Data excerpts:

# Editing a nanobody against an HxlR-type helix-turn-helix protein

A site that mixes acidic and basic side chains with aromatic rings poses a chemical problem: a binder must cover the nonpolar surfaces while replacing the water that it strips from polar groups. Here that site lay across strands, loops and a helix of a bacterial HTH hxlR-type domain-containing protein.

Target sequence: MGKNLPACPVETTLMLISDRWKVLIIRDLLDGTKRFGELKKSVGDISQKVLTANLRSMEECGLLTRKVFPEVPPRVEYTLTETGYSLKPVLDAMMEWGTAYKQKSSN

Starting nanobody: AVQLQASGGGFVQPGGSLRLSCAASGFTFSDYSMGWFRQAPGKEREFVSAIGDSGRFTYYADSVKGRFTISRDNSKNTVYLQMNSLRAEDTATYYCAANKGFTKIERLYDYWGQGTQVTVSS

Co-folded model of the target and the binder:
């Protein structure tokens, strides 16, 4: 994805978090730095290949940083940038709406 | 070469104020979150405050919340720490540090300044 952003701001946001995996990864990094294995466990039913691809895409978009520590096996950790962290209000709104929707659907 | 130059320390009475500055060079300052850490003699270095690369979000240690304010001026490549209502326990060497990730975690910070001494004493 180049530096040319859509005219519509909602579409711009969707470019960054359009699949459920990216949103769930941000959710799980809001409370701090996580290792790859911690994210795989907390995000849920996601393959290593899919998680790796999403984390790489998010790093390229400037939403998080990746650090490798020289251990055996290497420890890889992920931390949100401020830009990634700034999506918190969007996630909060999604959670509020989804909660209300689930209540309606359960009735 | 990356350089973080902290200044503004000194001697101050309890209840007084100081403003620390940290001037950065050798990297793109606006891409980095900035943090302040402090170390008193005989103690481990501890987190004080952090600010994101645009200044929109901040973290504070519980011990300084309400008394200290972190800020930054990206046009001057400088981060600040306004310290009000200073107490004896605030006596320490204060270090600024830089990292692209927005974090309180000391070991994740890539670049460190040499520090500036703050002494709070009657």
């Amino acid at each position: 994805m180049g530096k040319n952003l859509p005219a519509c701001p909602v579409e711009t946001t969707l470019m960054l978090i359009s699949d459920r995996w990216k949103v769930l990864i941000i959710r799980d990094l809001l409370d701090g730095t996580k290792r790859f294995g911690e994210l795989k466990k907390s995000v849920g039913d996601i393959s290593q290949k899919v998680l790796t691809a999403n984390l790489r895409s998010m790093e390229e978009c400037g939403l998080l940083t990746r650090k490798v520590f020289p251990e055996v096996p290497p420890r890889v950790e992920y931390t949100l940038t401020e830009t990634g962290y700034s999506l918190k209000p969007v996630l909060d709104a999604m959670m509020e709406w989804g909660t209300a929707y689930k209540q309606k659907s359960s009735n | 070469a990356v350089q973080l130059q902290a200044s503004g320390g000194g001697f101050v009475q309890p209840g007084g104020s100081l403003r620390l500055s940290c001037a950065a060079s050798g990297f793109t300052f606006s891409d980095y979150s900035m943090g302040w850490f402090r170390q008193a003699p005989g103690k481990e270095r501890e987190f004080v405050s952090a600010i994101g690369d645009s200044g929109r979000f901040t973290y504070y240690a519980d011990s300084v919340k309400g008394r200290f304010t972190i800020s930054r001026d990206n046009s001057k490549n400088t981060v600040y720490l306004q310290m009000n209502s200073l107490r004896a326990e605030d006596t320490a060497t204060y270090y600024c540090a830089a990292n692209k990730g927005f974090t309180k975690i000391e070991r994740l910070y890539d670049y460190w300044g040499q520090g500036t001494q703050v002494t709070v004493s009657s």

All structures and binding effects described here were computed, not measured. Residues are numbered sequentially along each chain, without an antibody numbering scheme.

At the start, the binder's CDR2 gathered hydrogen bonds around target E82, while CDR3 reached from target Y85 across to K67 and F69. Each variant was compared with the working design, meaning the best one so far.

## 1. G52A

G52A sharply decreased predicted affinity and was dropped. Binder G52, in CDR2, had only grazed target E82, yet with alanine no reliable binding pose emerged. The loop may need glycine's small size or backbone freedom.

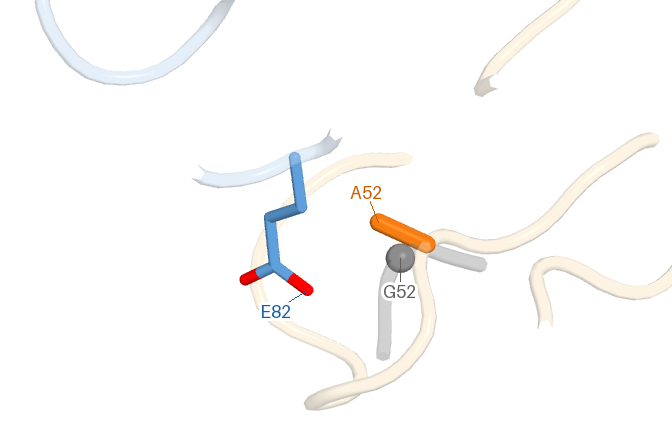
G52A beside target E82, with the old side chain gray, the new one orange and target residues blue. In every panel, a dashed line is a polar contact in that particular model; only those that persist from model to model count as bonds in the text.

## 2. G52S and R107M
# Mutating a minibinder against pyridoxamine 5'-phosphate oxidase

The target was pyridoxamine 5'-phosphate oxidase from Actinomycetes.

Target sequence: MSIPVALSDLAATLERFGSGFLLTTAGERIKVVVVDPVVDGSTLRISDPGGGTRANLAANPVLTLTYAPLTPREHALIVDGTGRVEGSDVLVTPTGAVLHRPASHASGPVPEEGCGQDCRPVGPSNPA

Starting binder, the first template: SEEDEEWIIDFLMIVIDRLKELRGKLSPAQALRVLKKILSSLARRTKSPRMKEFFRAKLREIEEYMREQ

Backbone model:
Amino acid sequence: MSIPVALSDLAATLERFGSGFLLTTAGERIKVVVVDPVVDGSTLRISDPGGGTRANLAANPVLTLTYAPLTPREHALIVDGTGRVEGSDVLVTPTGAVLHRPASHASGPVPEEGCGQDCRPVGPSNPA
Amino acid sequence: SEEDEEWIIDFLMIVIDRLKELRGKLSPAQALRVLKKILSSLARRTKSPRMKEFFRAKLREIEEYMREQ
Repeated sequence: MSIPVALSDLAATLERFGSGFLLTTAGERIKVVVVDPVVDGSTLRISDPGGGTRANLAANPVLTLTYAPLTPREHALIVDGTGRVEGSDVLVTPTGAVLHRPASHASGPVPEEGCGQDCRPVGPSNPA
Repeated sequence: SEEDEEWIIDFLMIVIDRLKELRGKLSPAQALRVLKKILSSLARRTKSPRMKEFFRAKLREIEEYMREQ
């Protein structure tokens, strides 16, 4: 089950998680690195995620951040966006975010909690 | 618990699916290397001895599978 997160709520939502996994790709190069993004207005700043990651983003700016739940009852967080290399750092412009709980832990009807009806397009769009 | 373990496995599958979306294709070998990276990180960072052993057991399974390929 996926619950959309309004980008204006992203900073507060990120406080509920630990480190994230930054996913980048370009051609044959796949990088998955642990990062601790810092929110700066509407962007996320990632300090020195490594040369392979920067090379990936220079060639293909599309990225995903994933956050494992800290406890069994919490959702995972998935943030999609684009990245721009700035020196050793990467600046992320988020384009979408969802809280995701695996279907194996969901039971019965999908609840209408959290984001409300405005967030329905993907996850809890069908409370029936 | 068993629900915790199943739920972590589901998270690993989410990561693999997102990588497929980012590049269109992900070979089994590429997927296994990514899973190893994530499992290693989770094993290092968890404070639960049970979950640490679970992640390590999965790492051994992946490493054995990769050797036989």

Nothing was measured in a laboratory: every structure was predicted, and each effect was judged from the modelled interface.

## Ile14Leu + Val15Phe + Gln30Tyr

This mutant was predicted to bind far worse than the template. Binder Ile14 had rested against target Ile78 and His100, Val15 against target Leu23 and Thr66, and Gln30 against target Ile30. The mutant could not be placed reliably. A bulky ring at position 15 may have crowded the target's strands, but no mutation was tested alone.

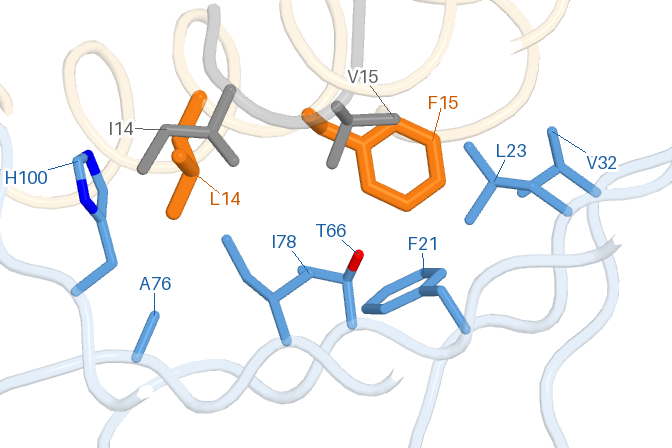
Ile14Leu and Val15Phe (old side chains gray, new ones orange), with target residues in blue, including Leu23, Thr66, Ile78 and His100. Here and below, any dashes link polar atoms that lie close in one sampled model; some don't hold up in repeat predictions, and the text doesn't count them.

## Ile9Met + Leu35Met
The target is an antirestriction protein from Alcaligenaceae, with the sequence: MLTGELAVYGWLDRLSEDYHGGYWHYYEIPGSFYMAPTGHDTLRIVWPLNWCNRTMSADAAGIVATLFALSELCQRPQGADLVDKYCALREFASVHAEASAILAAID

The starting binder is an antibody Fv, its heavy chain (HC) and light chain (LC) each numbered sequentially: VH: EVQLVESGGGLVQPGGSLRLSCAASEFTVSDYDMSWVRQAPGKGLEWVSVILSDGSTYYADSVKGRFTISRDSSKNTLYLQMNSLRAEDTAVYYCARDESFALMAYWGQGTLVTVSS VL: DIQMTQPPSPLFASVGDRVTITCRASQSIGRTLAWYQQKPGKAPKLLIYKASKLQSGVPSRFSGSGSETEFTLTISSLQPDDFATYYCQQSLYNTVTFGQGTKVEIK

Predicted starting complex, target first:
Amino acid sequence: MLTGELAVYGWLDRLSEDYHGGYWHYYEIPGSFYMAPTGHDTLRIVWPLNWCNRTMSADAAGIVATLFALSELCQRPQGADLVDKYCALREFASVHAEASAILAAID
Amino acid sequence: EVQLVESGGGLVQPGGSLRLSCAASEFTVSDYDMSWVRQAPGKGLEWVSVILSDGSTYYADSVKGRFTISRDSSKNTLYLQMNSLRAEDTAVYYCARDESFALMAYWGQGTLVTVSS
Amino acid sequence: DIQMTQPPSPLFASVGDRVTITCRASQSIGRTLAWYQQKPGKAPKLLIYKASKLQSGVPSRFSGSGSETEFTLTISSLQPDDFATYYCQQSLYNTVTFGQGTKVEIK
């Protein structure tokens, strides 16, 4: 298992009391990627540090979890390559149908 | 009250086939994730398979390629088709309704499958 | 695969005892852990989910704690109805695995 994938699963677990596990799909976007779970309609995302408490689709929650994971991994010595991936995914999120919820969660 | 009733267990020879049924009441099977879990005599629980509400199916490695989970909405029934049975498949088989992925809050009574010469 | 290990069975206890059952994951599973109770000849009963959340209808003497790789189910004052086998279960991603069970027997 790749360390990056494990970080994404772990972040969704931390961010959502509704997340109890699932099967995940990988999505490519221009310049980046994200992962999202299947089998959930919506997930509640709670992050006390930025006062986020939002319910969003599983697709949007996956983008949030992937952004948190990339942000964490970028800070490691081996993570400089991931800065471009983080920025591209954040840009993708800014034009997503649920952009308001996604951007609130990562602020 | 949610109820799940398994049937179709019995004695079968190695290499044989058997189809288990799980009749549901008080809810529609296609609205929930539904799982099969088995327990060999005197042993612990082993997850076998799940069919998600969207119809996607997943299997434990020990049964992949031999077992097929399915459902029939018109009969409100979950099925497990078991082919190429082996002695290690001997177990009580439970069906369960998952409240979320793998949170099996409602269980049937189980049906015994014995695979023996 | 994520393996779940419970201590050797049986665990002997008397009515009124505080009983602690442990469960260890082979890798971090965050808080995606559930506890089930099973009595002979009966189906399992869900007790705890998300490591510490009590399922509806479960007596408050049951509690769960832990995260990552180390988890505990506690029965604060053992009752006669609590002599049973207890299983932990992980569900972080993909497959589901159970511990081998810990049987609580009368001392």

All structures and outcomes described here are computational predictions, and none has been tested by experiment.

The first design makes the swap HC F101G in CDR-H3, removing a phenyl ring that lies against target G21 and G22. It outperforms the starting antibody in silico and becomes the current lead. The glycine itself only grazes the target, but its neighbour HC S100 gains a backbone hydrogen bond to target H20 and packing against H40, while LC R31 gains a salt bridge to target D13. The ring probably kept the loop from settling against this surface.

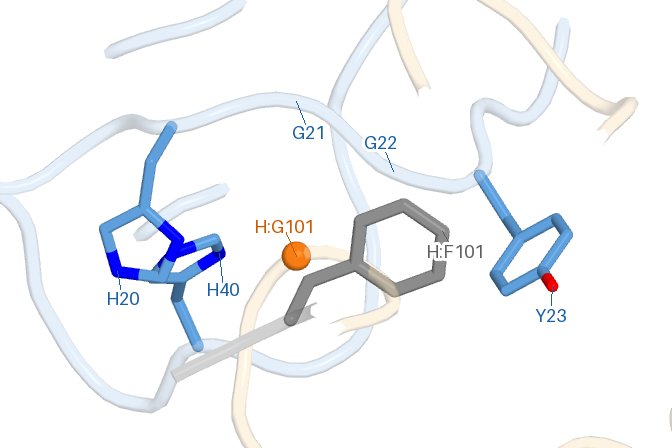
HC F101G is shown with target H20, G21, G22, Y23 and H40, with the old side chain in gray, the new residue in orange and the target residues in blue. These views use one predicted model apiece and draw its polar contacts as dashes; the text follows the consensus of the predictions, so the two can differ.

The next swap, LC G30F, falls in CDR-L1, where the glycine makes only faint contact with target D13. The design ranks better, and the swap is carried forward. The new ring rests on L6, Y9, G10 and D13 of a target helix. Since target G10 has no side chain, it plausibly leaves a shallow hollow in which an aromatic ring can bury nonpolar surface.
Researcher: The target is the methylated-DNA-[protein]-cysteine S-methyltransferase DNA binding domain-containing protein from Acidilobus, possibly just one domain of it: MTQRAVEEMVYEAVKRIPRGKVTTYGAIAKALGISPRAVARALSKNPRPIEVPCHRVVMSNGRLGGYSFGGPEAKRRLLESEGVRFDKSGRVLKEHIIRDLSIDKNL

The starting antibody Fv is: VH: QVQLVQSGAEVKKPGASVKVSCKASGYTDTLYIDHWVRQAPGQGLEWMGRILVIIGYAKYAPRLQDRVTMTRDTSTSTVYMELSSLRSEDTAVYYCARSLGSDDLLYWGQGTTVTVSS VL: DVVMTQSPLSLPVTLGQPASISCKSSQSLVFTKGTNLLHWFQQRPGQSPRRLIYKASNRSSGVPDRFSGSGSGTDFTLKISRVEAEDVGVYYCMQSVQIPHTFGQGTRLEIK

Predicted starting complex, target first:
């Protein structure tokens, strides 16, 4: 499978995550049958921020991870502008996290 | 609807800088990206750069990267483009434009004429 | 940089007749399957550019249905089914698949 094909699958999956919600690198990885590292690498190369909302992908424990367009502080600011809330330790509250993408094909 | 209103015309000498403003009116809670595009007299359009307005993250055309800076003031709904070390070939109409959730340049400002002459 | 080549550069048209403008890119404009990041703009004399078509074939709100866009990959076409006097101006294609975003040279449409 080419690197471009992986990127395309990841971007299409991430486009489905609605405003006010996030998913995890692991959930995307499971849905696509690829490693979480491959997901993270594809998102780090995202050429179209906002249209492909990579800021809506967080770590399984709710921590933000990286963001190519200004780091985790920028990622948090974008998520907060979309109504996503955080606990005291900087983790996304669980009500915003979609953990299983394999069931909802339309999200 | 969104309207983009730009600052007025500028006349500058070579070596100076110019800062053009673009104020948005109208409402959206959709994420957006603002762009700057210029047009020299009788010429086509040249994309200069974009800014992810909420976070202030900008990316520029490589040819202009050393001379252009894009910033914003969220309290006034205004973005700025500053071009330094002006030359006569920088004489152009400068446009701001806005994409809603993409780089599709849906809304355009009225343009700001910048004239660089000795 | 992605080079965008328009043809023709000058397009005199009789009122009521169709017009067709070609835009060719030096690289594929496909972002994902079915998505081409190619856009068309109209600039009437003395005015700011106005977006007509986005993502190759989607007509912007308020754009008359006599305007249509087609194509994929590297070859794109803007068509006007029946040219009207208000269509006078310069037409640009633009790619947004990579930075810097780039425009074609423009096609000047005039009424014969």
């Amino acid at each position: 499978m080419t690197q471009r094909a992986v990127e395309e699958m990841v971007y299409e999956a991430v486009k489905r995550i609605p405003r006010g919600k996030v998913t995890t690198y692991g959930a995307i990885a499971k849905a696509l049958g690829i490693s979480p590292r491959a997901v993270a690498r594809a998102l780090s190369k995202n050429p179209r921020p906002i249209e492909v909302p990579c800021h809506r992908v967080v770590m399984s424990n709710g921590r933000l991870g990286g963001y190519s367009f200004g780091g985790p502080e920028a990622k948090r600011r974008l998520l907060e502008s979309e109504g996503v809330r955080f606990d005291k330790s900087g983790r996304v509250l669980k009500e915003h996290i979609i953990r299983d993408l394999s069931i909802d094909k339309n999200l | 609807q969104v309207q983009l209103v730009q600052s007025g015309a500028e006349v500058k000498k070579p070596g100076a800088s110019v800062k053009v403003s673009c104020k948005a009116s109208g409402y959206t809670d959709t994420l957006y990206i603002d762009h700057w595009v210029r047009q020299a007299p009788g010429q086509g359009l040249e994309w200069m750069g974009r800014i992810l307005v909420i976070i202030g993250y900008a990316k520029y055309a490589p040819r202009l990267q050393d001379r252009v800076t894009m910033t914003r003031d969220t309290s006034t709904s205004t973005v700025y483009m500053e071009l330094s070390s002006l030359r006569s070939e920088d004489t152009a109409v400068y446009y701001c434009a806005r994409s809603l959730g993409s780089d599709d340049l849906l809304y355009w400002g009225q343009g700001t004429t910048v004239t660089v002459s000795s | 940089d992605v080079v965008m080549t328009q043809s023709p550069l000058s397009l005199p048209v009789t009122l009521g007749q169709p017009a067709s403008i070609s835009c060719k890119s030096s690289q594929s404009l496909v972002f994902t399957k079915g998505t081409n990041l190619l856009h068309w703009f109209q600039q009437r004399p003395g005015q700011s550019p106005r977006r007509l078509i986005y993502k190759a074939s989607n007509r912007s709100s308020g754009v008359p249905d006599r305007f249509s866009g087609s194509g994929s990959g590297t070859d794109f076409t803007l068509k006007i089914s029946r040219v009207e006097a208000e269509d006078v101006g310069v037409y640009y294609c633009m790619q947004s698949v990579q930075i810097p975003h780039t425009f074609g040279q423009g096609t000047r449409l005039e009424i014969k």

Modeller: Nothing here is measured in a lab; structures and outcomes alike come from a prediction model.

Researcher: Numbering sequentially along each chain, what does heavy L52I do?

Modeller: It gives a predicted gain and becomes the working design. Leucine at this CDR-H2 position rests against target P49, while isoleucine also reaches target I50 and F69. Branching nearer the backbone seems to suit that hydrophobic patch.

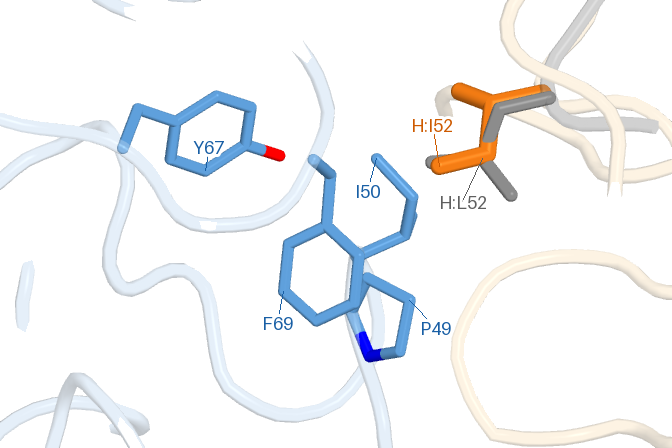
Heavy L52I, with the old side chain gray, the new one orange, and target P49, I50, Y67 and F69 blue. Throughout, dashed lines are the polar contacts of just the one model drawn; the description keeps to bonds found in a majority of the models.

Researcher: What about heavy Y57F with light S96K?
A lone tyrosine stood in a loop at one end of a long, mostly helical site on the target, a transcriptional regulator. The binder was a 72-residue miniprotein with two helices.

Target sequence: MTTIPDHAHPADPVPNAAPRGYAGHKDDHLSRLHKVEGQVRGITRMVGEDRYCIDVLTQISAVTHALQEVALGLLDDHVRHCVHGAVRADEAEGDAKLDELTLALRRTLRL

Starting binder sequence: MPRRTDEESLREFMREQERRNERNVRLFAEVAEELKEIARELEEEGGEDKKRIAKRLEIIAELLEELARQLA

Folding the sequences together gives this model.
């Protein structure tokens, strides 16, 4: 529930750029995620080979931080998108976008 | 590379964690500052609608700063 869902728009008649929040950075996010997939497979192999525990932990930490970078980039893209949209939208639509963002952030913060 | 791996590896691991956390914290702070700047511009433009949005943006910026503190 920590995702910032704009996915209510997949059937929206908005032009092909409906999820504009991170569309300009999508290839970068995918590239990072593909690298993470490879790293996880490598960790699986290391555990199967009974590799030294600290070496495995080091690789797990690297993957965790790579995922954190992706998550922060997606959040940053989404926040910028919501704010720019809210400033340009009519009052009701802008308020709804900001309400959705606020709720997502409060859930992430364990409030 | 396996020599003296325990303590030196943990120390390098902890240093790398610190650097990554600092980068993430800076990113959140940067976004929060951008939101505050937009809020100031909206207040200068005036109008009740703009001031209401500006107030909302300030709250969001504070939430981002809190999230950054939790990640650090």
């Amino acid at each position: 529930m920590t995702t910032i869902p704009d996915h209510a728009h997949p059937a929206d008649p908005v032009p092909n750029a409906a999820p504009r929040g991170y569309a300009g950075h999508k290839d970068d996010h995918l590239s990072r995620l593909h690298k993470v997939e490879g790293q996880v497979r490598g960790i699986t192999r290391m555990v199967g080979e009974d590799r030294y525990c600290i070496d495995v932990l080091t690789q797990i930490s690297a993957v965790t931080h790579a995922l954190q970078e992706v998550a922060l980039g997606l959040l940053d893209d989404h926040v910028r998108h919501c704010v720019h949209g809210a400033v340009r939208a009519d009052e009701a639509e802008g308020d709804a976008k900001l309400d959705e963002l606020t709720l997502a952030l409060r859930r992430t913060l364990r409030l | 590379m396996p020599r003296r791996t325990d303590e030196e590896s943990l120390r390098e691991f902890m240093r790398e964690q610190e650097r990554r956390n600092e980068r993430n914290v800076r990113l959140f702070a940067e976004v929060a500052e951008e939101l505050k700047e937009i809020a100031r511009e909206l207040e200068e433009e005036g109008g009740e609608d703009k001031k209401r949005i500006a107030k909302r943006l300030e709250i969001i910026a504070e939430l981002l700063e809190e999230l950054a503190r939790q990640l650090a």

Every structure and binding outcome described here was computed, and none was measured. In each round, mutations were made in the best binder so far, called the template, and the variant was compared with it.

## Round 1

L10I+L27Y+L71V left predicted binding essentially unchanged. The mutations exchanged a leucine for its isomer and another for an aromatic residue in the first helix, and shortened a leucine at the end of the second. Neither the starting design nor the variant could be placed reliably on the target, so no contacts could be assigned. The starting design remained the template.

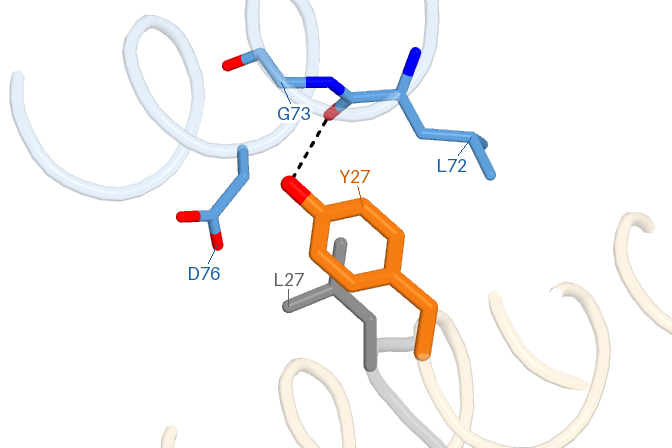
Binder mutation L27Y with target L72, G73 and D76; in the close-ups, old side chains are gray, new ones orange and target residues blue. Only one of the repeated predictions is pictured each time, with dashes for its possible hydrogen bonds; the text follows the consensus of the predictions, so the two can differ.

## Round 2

§ Exercise requirements
Only the lines from the top of the data through the line that contains "Co-folded model of" should be quoted, exactly as they stand.

§ Task answer
# Editing a nanobody against an HxlR-type helix-turn-helix protein

A site that mixes acidic and basic side chains with aromatic rings poses a chemical problem: a binder must cover the nonpolar surfaces while replacing the water that it strips from polar groups. Here that site lay across strands, loops and a helix of a bacterial HTH hxlR-type domain-containing protein.

Target sequence: MGKNLPACPVETTLMLISDRWKVLIIRDLLDGTKRFGELKKSVGDISQKVLTANLRSMEECGLLTRKVFPEVPPRVEYTLTETGYSLKPVLDAMMEWGTAYKQKSSN

Starting nanobody: AVQLQASGGGFVQPGGSLRLSCAASGFTFSDYSMGWFRQAPGKEREFVSAIGDSGRFTYYADSVKGRFTISRDNSKNTVYLQMNSLRAEDTATYYCAANKGFTKIERLYDYWGQGTQVTVSS

Co-folded model of the target and the binder:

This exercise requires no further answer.